To standardize DSB counts between RDCs (Figs. 4, and 6), the DSBs identified in untreated, 0.2, 0.3, 0.4, and 0.6 μM aphidicolin-treated cells were aggregated for each RDC (ΣRDC). ΣRDC was divided by five to calculate the mean DSB count. The value for each RDC illustrated in Fig. 2D was determined using the equation below. Only DSBs identified through inter-chromosomal bait were considered for analysis in this context. The relative DSB count displayed in Fig. 4 represents log2[PRDC/(ΣRDC/5)], where PRDC signifies DSB counts per treatment condition per RDC.

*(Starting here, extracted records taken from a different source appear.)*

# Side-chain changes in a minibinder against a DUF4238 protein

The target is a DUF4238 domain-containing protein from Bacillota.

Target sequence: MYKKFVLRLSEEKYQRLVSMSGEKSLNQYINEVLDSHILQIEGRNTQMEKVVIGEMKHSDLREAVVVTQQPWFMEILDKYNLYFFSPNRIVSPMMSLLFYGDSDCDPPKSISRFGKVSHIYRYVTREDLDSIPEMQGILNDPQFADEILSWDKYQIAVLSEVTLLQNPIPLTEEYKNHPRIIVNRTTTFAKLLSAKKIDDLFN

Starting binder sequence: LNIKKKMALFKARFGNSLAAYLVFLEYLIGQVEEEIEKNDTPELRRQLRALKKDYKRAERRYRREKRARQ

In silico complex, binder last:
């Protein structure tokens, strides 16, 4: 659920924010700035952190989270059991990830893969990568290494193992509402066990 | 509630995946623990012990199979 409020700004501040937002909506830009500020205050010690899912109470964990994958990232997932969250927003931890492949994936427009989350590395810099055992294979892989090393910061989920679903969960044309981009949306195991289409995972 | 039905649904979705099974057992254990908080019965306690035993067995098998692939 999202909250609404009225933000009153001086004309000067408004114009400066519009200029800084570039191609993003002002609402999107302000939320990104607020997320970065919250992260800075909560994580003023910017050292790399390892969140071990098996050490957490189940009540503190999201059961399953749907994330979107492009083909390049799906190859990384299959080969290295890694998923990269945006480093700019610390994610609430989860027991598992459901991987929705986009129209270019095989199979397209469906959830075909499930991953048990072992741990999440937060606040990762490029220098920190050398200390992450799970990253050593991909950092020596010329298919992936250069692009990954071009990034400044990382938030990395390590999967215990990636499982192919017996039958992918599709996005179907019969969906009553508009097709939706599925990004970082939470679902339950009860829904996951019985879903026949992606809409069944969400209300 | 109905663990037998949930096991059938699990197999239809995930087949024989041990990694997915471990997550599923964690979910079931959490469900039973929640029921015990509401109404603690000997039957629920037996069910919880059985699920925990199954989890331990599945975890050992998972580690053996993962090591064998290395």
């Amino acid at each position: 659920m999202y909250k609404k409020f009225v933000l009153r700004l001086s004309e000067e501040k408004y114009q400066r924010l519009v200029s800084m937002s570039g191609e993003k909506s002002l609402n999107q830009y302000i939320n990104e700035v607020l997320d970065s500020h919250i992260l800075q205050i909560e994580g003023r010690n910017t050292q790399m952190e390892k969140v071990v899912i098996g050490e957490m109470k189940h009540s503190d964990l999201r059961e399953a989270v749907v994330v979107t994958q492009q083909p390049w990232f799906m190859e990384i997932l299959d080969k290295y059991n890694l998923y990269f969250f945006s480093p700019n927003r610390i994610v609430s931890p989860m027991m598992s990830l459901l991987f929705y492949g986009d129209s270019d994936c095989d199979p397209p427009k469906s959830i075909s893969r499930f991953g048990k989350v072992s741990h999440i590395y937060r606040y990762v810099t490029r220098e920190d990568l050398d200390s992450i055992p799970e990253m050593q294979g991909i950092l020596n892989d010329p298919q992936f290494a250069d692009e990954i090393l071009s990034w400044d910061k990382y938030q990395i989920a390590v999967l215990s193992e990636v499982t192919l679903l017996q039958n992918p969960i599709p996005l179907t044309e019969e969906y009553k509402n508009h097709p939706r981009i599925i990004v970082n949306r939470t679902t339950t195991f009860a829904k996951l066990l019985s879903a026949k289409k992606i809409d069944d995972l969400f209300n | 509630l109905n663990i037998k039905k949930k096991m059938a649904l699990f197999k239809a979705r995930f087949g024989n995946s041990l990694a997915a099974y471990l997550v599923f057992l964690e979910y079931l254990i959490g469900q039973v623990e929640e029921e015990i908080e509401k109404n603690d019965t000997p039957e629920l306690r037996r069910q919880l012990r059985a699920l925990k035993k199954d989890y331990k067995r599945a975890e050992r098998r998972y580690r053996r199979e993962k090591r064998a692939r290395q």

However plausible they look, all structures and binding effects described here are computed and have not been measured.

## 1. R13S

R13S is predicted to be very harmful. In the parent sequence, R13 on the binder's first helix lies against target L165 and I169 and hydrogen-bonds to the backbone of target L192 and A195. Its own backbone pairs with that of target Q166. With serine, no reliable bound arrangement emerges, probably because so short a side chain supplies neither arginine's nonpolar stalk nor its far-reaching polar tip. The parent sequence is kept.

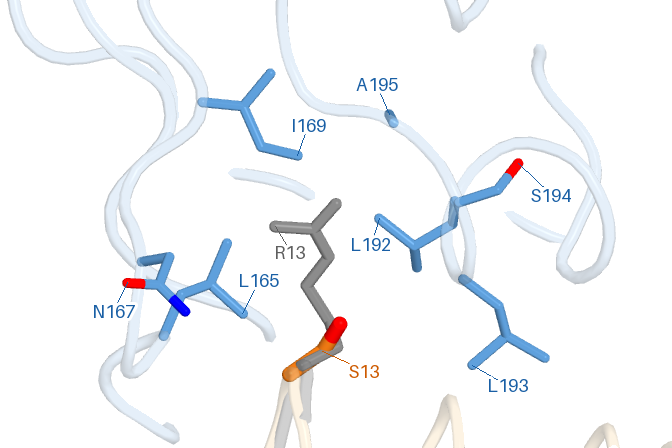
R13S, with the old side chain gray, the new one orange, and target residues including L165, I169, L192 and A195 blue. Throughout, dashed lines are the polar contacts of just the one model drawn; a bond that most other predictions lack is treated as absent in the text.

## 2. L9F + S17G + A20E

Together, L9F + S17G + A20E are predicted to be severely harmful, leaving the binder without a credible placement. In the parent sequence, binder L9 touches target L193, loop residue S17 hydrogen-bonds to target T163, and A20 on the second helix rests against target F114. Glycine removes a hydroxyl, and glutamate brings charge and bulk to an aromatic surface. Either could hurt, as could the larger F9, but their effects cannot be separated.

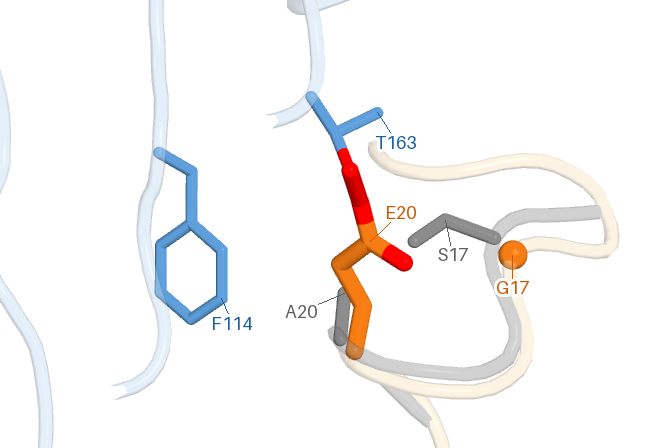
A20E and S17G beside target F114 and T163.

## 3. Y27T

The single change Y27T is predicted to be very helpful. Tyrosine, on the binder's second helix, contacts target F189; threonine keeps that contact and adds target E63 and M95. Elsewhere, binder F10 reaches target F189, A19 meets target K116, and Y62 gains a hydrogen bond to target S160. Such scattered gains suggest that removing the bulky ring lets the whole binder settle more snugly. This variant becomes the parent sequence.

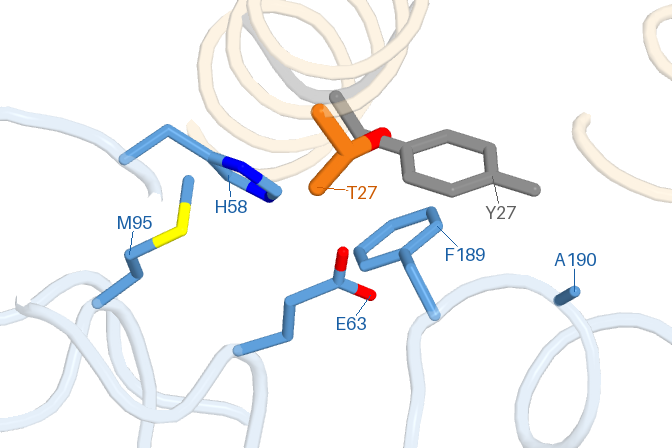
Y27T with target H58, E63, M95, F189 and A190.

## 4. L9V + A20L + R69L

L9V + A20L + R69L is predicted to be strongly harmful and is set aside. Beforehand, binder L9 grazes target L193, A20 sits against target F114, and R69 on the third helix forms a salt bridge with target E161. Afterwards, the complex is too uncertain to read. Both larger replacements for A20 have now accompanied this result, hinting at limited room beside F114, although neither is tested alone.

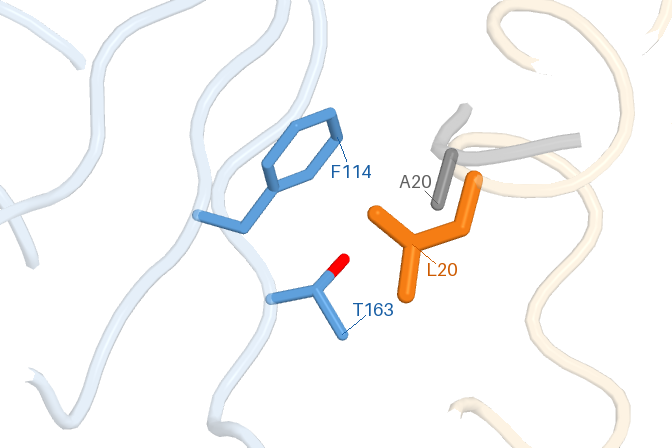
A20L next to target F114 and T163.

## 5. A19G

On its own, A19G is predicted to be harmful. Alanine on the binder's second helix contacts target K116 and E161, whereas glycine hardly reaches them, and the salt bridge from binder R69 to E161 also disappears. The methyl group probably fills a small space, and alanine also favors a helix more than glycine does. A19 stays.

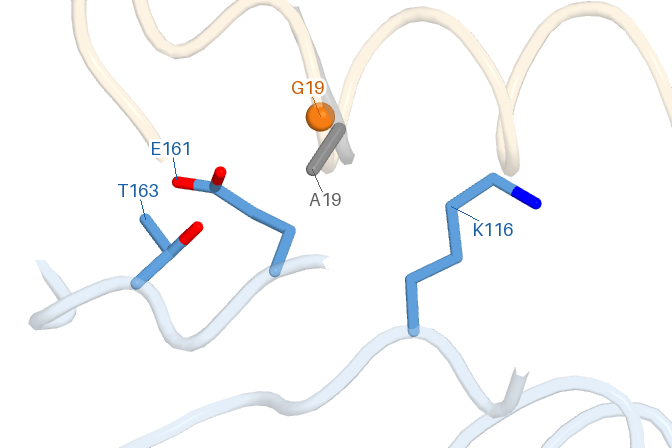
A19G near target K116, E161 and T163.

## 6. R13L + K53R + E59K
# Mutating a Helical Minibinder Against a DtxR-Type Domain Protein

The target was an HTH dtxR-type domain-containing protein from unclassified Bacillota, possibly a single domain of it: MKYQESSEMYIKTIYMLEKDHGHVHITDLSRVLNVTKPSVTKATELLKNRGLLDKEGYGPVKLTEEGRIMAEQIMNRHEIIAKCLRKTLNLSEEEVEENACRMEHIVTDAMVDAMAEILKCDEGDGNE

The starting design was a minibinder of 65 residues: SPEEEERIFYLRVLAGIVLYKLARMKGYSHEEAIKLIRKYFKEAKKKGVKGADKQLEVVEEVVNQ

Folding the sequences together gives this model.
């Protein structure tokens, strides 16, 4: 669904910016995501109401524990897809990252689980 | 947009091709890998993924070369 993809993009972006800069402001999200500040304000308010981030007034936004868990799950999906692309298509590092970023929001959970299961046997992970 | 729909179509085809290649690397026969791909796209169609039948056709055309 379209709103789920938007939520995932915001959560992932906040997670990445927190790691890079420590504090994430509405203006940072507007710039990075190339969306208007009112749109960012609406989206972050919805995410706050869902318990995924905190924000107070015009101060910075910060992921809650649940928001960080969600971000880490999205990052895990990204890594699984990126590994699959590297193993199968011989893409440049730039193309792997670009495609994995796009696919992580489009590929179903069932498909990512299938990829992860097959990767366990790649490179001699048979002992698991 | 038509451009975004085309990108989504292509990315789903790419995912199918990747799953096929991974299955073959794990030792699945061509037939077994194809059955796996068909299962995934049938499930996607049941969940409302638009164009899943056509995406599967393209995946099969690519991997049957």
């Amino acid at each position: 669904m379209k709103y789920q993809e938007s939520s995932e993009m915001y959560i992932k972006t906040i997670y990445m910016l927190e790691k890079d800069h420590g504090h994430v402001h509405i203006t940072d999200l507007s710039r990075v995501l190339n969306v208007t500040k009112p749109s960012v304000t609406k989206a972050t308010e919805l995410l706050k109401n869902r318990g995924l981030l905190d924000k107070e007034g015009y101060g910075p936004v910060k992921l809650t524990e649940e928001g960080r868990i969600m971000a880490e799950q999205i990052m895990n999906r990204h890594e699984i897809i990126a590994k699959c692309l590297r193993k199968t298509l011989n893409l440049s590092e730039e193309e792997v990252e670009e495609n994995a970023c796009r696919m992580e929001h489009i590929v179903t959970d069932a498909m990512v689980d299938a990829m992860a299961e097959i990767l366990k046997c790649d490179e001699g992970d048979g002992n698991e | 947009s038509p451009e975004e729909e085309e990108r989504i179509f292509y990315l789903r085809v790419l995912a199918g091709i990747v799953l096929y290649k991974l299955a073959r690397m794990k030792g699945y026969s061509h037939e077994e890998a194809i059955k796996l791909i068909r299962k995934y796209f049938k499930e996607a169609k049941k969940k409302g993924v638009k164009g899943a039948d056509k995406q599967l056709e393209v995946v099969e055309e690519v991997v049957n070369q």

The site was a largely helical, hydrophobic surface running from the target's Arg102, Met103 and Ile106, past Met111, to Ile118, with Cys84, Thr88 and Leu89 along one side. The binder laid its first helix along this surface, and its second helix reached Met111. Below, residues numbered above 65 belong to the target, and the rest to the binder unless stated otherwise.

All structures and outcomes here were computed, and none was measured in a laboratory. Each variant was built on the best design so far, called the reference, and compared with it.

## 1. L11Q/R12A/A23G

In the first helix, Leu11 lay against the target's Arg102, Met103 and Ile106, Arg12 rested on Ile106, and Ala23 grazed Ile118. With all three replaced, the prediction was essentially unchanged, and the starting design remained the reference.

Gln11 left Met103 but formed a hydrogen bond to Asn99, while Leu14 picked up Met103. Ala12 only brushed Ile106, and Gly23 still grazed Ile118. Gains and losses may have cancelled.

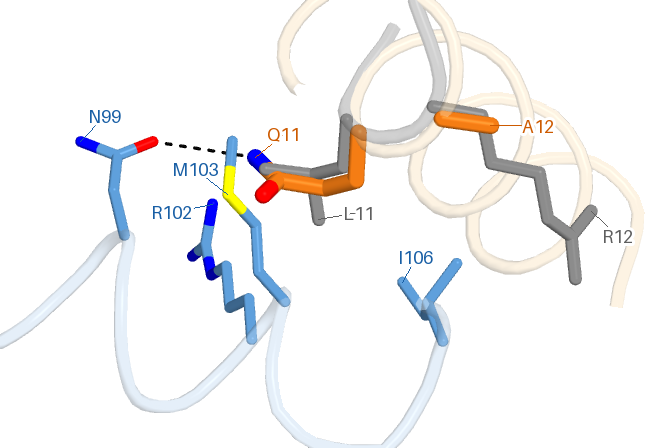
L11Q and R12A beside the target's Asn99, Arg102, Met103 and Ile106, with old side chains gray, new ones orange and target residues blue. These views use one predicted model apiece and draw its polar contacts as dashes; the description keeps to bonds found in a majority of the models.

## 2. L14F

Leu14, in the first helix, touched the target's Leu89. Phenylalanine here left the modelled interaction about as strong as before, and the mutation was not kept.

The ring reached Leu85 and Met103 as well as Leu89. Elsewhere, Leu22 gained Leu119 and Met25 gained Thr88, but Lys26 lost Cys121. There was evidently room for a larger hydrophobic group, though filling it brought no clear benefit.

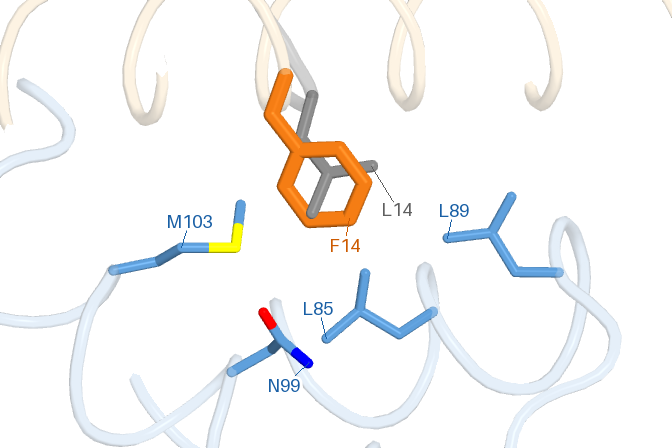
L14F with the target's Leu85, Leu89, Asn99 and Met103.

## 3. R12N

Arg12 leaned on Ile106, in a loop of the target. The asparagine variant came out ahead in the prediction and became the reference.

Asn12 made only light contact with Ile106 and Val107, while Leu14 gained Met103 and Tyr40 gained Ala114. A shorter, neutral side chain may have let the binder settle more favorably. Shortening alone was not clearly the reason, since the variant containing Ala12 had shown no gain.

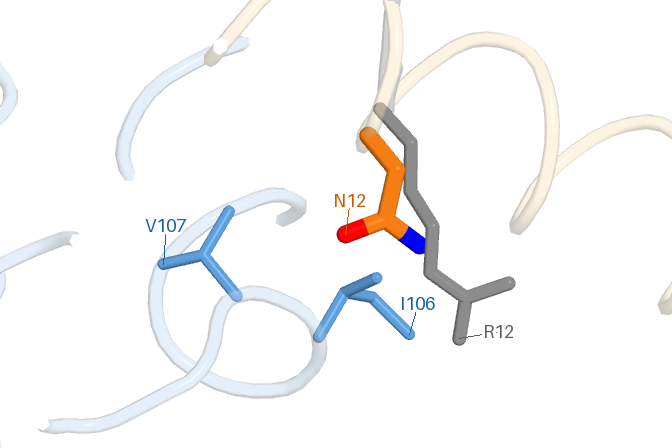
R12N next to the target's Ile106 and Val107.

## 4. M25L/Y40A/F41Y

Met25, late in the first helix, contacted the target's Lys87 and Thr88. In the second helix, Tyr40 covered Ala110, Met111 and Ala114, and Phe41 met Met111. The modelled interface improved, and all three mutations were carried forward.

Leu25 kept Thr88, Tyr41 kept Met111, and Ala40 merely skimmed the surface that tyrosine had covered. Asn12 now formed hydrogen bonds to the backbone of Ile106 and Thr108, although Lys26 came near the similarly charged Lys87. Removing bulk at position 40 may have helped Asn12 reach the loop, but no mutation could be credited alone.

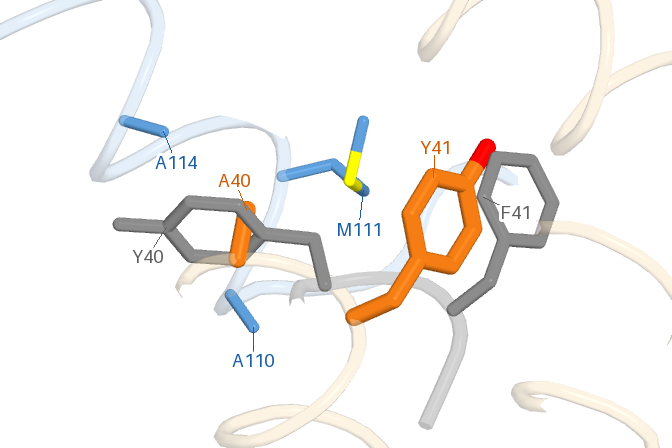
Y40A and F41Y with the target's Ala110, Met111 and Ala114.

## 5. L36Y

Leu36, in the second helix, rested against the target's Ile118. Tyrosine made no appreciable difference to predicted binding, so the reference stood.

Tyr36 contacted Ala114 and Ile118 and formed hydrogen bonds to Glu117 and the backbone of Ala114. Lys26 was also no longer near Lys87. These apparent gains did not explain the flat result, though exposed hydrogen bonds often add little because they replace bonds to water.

To calculate TRC break density (Supplementary Fig. 6C), genomic 50 bins encompassing actively transcribed genes were analyzed. The individual bin was connected into one TRC if the same gene encompassed them. The DNA break density was displayed as interchromosomal translocation per 50 kb.

GRO-seq

GRO-seq libraries were prepared as previously described22,24. For each GRO-seq experiment, 5 – 10 million ES cell-derived NPC nuclei were isolated for global run-on analyses. We extracted total RNA with the Trizol (Ambion, 15596018), and the BrdU-incorporated RNA was enriched with the agarose-conjugated anti-BrdU antibody (Santa Cruz, sc-32323, dilution 1:170). At least two technical replicates per experiment condition were performed. GRO-seq FASTQ files were aligned to the genome build mm10/GRCm38 through Bowtie2 and processed as described22. We set a cutoff value of 0.05 reads per kilobase per million (RKPM) to determine gene transcription activity. GRO-seq libraries for XRCC4/p53-deficient NPC are deposited under GSE233842. Reagents used in GRO-seq experiments are listed in Supplementary Data 6.

DRIP-seq and DRIPc-seq

ES cell-derived NPCs treated with DMSO were used for DRIP-seq and DRIPc-seq experiments. We follow the published protocol36 with minor modifications described under Supplementary Methods. Two independent experiments for RNaseH-treated or untreated samples were performed. Significant DRIP- or DRIPc-seq signal enrichment was determined by MACS2, as described in the Supplementary Methods. Reagents used for DRIP- and DRIPc-seq experiments are listed in Supplementary Data 6.

Reporting summary

Further information on research design is available in the Nature Portfolio Reporting Summary linked to this article.